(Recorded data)
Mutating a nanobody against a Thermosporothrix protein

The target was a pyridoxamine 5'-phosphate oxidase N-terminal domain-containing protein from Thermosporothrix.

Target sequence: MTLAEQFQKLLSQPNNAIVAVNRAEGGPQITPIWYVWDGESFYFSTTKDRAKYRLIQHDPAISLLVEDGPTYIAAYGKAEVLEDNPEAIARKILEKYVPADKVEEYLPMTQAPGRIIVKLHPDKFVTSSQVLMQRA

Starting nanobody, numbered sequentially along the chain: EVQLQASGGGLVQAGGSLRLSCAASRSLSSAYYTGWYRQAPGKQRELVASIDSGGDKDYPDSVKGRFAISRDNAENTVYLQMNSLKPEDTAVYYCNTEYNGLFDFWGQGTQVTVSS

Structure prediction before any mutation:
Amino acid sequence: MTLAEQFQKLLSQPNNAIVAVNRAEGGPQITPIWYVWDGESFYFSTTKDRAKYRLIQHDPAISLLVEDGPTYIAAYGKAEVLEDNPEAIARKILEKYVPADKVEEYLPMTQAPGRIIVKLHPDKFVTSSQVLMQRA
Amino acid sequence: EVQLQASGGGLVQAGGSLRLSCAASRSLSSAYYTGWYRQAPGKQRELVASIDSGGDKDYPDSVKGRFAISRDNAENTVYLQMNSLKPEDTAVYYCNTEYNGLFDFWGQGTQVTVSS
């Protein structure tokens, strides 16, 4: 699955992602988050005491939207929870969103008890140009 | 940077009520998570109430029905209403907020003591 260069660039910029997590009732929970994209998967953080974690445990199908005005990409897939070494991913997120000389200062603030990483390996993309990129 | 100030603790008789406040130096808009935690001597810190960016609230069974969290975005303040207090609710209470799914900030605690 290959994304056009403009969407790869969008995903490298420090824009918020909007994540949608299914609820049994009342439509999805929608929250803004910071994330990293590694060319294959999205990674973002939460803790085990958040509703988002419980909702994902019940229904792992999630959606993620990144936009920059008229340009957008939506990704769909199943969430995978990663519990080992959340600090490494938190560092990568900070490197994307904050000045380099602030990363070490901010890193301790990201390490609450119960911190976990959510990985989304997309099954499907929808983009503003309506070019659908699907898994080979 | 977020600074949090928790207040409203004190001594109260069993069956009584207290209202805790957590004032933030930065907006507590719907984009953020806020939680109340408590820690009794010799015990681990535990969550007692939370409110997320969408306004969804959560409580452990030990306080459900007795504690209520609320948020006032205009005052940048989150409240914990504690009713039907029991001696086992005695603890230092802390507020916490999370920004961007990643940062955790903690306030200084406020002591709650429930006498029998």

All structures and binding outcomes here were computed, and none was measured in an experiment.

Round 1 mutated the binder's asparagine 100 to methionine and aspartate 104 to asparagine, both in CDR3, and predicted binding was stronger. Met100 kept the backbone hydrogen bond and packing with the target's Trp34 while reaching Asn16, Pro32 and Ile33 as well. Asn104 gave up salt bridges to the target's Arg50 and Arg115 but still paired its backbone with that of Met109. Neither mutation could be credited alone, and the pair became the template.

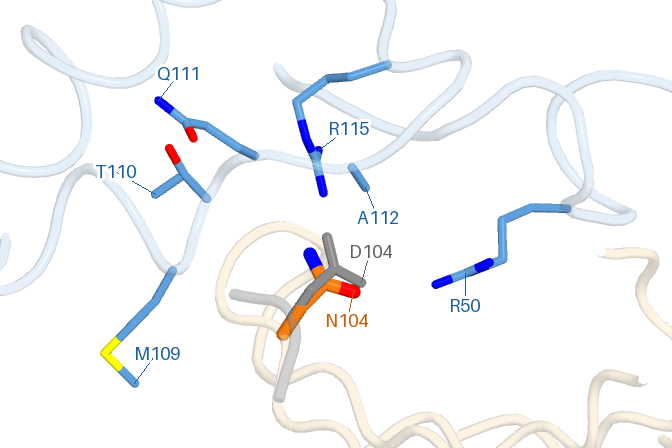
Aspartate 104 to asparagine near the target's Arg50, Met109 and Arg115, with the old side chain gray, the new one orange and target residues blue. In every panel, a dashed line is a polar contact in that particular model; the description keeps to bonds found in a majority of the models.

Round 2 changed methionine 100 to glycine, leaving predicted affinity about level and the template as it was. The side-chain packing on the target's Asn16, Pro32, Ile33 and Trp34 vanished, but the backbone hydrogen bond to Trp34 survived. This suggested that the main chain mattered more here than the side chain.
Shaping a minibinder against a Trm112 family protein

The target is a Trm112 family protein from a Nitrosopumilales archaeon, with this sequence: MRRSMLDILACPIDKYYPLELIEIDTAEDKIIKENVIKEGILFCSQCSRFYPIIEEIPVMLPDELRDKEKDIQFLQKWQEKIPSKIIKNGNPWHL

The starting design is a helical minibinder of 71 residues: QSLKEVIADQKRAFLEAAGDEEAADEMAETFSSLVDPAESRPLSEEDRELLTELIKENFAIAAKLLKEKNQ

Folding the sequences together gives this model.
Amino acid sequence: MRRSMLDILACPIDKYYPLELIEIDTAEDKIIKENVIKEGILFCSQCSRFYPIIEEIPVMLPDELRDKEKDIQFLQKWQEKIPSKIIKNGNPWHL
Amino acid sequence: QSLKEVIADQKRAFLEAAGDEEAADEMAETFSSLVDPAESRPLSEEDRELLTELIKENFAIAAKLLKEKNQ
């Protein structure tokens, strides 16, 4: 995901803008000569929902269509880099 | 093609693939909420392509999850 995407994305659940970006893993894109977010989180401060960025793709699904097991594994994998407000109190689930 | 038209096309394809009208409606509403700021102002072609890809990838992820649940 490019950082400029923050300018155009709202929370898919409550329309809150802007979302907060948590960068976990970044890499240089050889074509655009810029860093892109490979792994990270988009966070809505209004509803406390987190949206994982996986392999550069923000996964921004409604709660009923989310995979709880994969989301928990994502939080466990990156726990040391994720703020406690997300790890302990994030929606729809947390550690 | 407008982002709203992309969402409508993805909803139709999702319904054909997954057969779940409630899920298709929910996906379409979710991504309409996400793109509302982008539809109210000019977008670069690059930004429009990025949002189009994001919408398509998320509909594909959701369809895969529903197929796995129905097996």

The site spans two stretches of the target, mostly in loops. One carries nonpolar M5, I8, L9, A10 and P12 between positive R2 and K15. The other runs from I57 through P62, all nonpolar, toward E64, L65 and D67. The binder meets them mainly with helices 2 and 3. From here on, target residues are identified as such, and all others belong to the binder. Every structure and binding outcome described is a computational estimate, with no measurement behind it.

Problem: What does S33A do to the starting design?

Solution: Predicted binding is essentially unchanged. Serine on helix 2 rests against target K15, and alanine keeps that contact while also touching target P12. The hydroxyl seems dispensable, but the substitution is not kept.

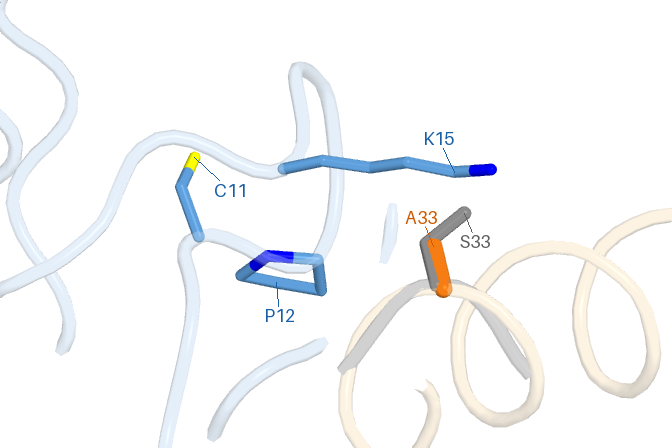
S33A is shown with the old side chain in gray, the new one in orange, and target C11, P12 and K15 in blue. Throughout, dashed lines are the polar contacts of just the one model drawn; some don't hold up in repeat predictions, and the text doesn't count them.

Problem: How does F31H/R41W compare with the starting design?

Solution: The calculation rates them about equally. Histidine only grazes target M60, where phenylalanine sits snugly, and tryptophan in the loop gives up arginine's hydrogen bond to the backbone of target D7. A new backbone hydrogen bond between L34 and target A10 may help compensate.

__What is required__
Restate the entries word for word, though any image they contain should not appear.

__Task answer__
Mutating a nanobody against a Thermosporothrix protein

The target was a pyridoxamine 5'-phosphate oxidase N-terminal domain-containing protein from Thermosporothrix.

Target sequence: MTLAEQFQKLLSQPNNAIVAVNRAEGGPQITPIWYVWDGESFYFSTTKDRAKYRLIQHDPAISLLVEDGPTYIAAYGKAEVLEDNPEAIARKILEKYVPADKVEEYLPMTQAPGRIIVKLHPDKFVTSSQVLMQRA

Starting nanobody, numbered sequentially along the chain: EVQLQASGGGLVQAGGSLRLSCAASRSLSSAYYTGWYRQAPGKQRELVASIDSGGDKDYPDSVKGRFAISRDNAENTVYLQMNSLKPEDTAVYYCNTEYNGLFDFWGQGTQVTVSS

Structure prediction before any mutation:
Amino acid sequence: MTLAEQFQKLLSQPNNAIVAVNRAEGGPQITPIWYVWDGESFYFSTTKDRAKYRLIQHDPAISLLVEDGPTYIAAYGKAEVLEDNPEAIARKILEKYVPADKVEEYLPMTQAPGRIIVKLHPDKFVTSSQVLMQRA
Amino acid sequence: EVQLQASGGGLVQAGGSLRLSCAASRSLSSAYYTGWYRQAPGKQRELVASIDSGGDKDYPDSVKGRFAISRDNAENTVYLQMNSLKPEDTAVYYCNTEYNGLFDFWGQGTQVTVSS
């Protein structure tokens, strides 16, 4: 699955992602988050005491939207929870969103008890140009 | 940077009520998570109430029905209403907020003591 260069660039910029997590009732929970994209998967953080974690445990199908005005990409897939070494991913997120000389200062603030990483390996993309990129 | 100030603790008789406040130096808009935690001597810190960016609230069974969290975005303040207090609710209470799914900030605690 290959994304056009403009969407790869969008995903490298420090824009918020909007994540949608299914609820049994009342439509999805929608929250803004910071994330990293590694060319294959999205990674973002939460803790085990958040509703988002419980909702994902019940229904792992999630959606993620990144936009920059008229340009957008939506990704769909199943969430995978990663519990080992959340600090490494938190560092990568900070490197994307904050000045380099602030990363070490901010890193301790990201390490609450119960911190976990959510990985989304997309099954499907929808983009503003309506070019659908699907898994080979 | 977020600074949090928790207040409203004190001594109260069993069956009584207290209202805790957590004032933030930065907006507590719907984009953020806020939680109340408590820690009794010799015990681990535990969550007692939370409110997320969408306004969804959560409580452990030990306080459900007795504690209520609320948020006032205009005052940048989150409240914990504690009713039907029991001696086992005695603890230092802390507020916490999370920004961007990643940062955790903690306030200084406020002591709650429930006498029998």

All structures and binding outcomes here were computed, and none was measured in an experiment.

Round 1 mutated the binder's asparagine 100 to methionine and aspartate 104 to asparagine, both in CDR3, and predicted binding was stronger. Met100 kept the backbone hydrogen bond and packing with the target's Trp34 while reaching Asn16, Pro32 and Ile33 as well. Asn104 gave up salt bridges to the target's Arg50 and Arg115 but still paired its backbone with that of Met109. Neither mutation could be credited alone, and the pair became the template.

Aspartate 104 to asparagine near the target's Arg50, Met109 and Arg115, with the old side chain gray, the new one orange and target residues blue. In every panel, a dashed line is a polar contact in that particular model; the description keeps to bonds found in a majority of the models.

Round 2 changed methionine 100 to glycine, leaving predicted affinity about level and the template as it was. The side-chain packing on the target's Asn16, Pro32, Ile33 and Trp34 vanished, but the backbone hydrogen bond to Trp34 survived. This suggested that the main chain mattered more here than the side chain.
Shaping a minibinder against a Trm112 family protein

The target is a Trm112 family protein from a Nitrosopumilales archaeon, with this sequence: MRRSMLDILACPIDKYYPLELIEIDTAEDKIIKENVIKEGILFCSQCSRFYPIIEEIPVMLPDELRDKEKDIQFLQKWQEKIPSKIIKNGNPWHL

The starting design is a helical minibinder of 71 residues: QSLKEVIADQKRAFLEAAGDEEAADEMAETFSSLVDPAESRPLSEEDRELLTELIKENFAIAAKLLKEKNQ

Folding the sequences together gives this model.
Amino acid sequence: MRRSMLDILACPIDKYYPLELIEIDTAEDKIIKENVIKEGILFCSQCSRFYPIIEEIPVMLPDELRDKEKDIQFLQKWQEKIPSKIIKNGNPWHL
Amino acid sequence: QSLKEVIADQKRAFLEAAGDEEAADEMAETFSSLVDPAESRPLSEEDRELLTELIKENFAIAAKLLKEKNQ
């Protein structure tokens, strides 16, 4: 995901803008000569929902269509880099 | 093609693939909420392509999850 995407994305659940970006893993894109977010989180401060960025793709699904097991594994994998407000109190689930 | 038209096309394809009208409606509403700021102002072609890809990838992820649940 490019950082400029923050300018155009709202929370898919409550329309809150802007979302907060948590960068976990970044890499240089050889074509655009810029860093892109490979792994990270988009966070809505209004509803406390987190949206994982996986392999550069923000996964921004409604709660009923989310995979709880994969989301928990994502939080466990990156726990040391994720703020406690997300790890302990994030929606729809947390550690 | 407008982002709203992309969402409508993805909803139709999702319904054909997954057969779940409630899920298709929910996906379409979710991504309409996400793109509302982008539809109210000019977008670069690059930004429009990025949002189009994001919408398509998320509909594909959701369809895969529903197929796995129905097996």

The site spans two stretches of the target, mostly in loops. One carries nonpolar M5, I8, L9, A10 and P12 between positive R2 and K15. The other runs from I57 through P62, all nonpolar, toward E64, L65 and D67. The binder meets them mainly with helices 2 and 3. From here on, target residues are identified as such, and all others belong to the binder. Every structure and binding outcome described is a computational estimate, with no measurement behind it.

Problem: What does S33A do to the starting design?

Solution: Predicted binding is essentially unchanged. Serine on helix 2 rests against target K15, and alanine keeps that contact while also touching target P12. The hydroxyl seems dispensable, but the substitution is not kept.

S33A is shown with the old side chain in gray, the new one in orange, and target C11, P12 and K15 in blue. Throughout, dashed lines are the polar contacts of just the one model drawn; some don't hold up in repeat predictions, and the text doesn't count them.

Problem: How does F31H/R41W compare with the starting design?

Solution: The calculation rates them about equally. Histidine only grazes target M60, where phenylalanine sits snugly, and tryptophan in the loop gives up arginine's hydrogen bond to the backbone of target D7. A new backbone hydrogen bond between L34 and target A10 may help compensate.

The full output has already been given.